RECORDED INFORMATION Start Marker

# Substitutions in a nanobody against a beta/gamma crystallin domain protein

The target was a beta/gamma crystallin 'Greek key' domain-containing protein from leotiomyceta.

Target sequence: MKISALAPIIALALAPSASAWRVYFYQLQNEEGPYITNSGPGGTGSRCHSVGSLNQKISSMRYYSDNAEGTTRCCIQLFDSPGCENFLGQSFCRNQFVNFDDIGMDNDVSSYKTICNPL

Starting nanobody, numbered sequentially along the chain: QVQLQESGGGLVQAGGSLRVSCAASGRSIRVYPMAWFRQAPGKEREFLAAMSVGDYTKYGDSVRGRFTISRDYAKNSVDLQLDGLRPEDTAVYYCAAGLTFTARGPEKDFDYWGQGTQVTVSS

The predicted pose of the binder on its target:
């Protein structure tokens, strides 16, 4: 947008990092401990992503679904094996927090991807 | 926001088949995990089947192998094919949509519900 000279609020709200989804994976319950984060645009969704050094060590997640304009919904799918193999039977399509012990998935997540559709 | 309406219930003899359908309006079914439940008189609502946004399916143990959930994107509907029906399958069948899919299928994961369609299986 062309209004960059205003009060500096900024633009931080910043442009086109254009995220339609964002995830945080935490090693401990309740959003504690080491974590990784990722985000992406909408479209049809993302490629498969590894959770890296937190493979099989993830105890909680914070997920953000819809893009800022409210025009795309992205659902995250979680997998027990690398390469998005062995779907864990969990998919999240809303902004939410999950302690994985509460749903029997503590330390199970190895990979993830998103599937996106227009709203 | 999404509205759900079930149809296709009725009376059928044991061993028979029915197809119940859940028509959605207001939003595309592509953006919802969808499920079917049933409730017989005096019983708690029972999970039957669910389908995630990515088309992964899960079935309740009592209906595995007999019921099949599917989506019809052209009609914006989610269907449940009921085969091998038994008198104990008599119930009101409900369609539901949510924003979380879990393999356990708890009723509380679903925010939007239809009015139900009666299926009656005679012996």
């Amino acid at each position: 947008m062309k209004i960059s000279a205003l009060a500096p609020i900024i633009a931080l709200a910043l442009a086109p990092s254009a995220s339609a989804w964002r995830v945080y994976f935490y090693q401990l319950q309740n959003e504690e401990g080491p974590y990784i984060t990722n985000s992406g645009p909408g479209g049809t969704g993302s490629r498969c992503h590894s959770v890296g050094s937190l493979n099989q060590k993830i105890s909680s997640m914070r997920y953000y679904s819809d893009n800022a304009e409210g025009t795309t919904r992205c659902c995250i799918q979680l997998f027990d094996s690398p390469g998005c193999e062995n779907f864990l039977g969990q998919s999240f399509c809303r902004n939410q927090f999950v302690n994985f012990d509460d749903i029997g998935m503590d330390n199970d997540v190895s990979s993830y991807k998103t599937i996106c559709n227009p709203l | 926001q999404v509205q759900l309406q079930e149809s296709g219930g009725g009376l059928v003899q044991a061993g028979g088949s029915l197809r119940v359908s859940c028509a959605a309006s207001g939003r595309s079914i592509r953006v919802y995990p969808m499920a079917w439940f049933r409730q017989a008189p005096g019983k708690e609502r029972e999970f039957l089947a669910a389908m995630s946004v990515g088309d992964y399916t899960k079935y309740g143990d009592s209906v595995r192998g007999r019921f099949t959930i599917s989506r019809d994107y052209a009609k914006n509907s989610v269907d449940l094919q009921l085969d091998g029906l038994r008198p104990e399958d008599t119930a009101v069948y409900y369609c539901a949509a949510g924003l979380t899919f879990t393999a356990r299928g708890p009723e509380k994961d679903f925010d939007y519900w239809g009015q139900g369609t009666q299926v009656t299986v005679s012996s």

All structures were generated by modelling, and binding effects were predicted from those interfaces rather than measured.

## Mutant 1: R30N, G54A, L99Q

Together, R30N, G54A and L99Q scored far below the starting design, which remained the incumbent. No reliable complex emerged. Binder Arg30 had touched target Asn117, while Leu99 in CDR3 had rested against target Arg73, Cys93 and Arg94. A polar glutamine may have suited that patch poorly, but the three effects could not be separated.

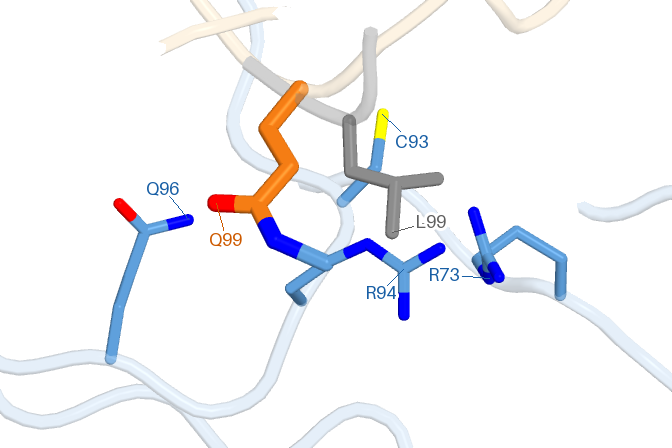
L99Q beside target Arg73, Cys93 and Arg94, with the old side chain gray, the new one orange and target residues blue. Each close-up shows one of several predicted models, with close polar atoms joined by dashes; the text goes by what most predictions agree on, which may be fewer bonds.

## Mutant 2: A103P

RECORDED INFORMATION End Marker

- [EXERCISE AIM]
Transcribe every line of the data exactly. No pictures go in the copy.

- [TASK RESPONSE]
# Substitutions in a nanobody against a beta/gamma crystallin domain protein

The target was a beta/gamma crystallin 'Greek key' domain-containing protein from leotiomyceta.

Target sequence: MKISALAPIIALALAPSASAWRVYFYQLQNEEGPYITNSGPGGTGSRCHSVGSLNQKISSMRYYSDNAEGTTRCCIQLFDSPGCENFLGQSFCRNQFVNFDDIGMDNDVSSYKTICNPL

Starting nanobody, numbered sequentially along the chain: QVQLQESGGGLVQAGGSLRVSCAASGRSIRVYPMAWFRQAPGKEREFLAAMSVGDYTKYGDSVRGRFTISRDYAKNSVDLQLDGLRPEDTAVYYCAAGLTFTARGPEKDFDYWGQGTQVTVSS

The predicted pose of the binder on its target:
């Protein structure tokens, strides 16, 4: 947008990092401990992503679904094996927090991807 | 926001088949995990089947192998094919949509519900 000279609020709200989804994976319950984060645009969704050094060590997640304009919904799918193999039977399509012990998935997540559709 | 309406219930003899359908309006079914439940008189609502946004399916143990959930994107509907029906399958069948899919299928994961369609299986 062309209004960059205003009060500096900024633009931080910043442009086109254009995220339609964002995830945080935490090693401990309740959003504690080491974590990784990722985000992406909408479209049809993302490629498969590894959770890296937190493979099989993830105890909680914070997920953000819809893009800022409210025009795309992205659902995250979680997998027990690398390469998005062995779907864990969990998919999240809303902004939410999950302690994985509460749903029997503590330390199970190895990979993830998103599937996106227009709203 | 999404509205759900079930149809296709009725009376059928044991061993028979029915197809119940859940028509959605207001939003595309592509953006919802969808499920079917049933409730017989005096019983708690029972999970039957669910389908995630990515088309992964899960079935309740009592209906595995007999019921099949599917989506019809052209009609914006989610269907449940009921085969091998038994008198104990008599119930009101409900369609539901949510924003979380879990393999356990708890009723509380679903925010939007239809009015139900009666299926009656005679012996």
């Amino acid at each position: 947008m062309k209004i960059s000279a205003l009060a500096p609020i900024i633009a931080l709200a910043l442009a086109p990092s254009a995220s339609a989804w964002r995830v945080y994976f935490y090693q401990l319950q309740n959003e504690e401990g080491p974590y990784i984060t990722n985000s992406g645009p909408g479209g049809t969704g993302s490629r498969c992503h590894s959770v890296g050094s937190l493979n099989q060590k993830i105890s909680s997640m914070r997920y953000y679904s819809d893009n800022a304009e409210g025009t795309t919904r992205c659902c995250i799918q979680l997998f027990d094996s690398p390469g998005c193999e062995n779907f864990l039977g969990q998919s999240f399509c809303r902004n939410q927090f999950v302690n994985f012990d509460d749903i029997g998935m503590d330390n199970d997540v190895s990979s993830y991807k998103t599937i996106c559709n227009p709203l | 926001q999404v509205q759900l309406q079930e149809s296709g219930g009725g009376l059928v003899q044991a061993g028979g088949s029915l197809r119940v359908s859940c028509a959605a309006s207001g939003r595309s079914i592509r953006v919802y995990p969808m499920a079917w439940f049933r409730q017989a008189p005096g019983k708690e609502r029972e999970f039957l089947a669910a389908m995630s946004v990515g088309d992964y399916t899960k079935y309740g143990d009592s209906v595995r192998g007999r019921f099949t959930i599917s989506r019809d994107y052209a009609k914006n509907s989610v269907d449940l094919q009921l085969d091998g029906l038994r008198p104990e399958d008599t119930a009101v069948y409900y369609c539901a949509a949510g924003l979380t899919f879990t393999a356990r299928g708890p009723e509380k994961d679903f925010d939007y519900w239809g009015q139900g369609t009666q299926v009656t299986v005679s012996s």

All structures were generated by modelling, and binding effects were predicted from those interfaces rather than measured.

## Mutant 1: R30N, G54A, L99Q

Together, R30N, G54A and L99Q scored far below the starting design, which remained the incumbent. No reliable complex emerged. Binder Arg30 had touched target Asn117, while Leu99 in CDR3 had rested against target Arg73, Cys93 and Arg94. A polar glutamine may have suited that patch poorly, but the three effects could not be separated.

L99Q beside target Arg73, Cys93 and Arg94, with the old side chain gray, the new one orange and target residues blue. Each close-up shows one of several predicted models, with close polar atoms joined by dashes; the text goes by what most predictions agree on, which may be fewer bonds.

## Mutant 2: A103P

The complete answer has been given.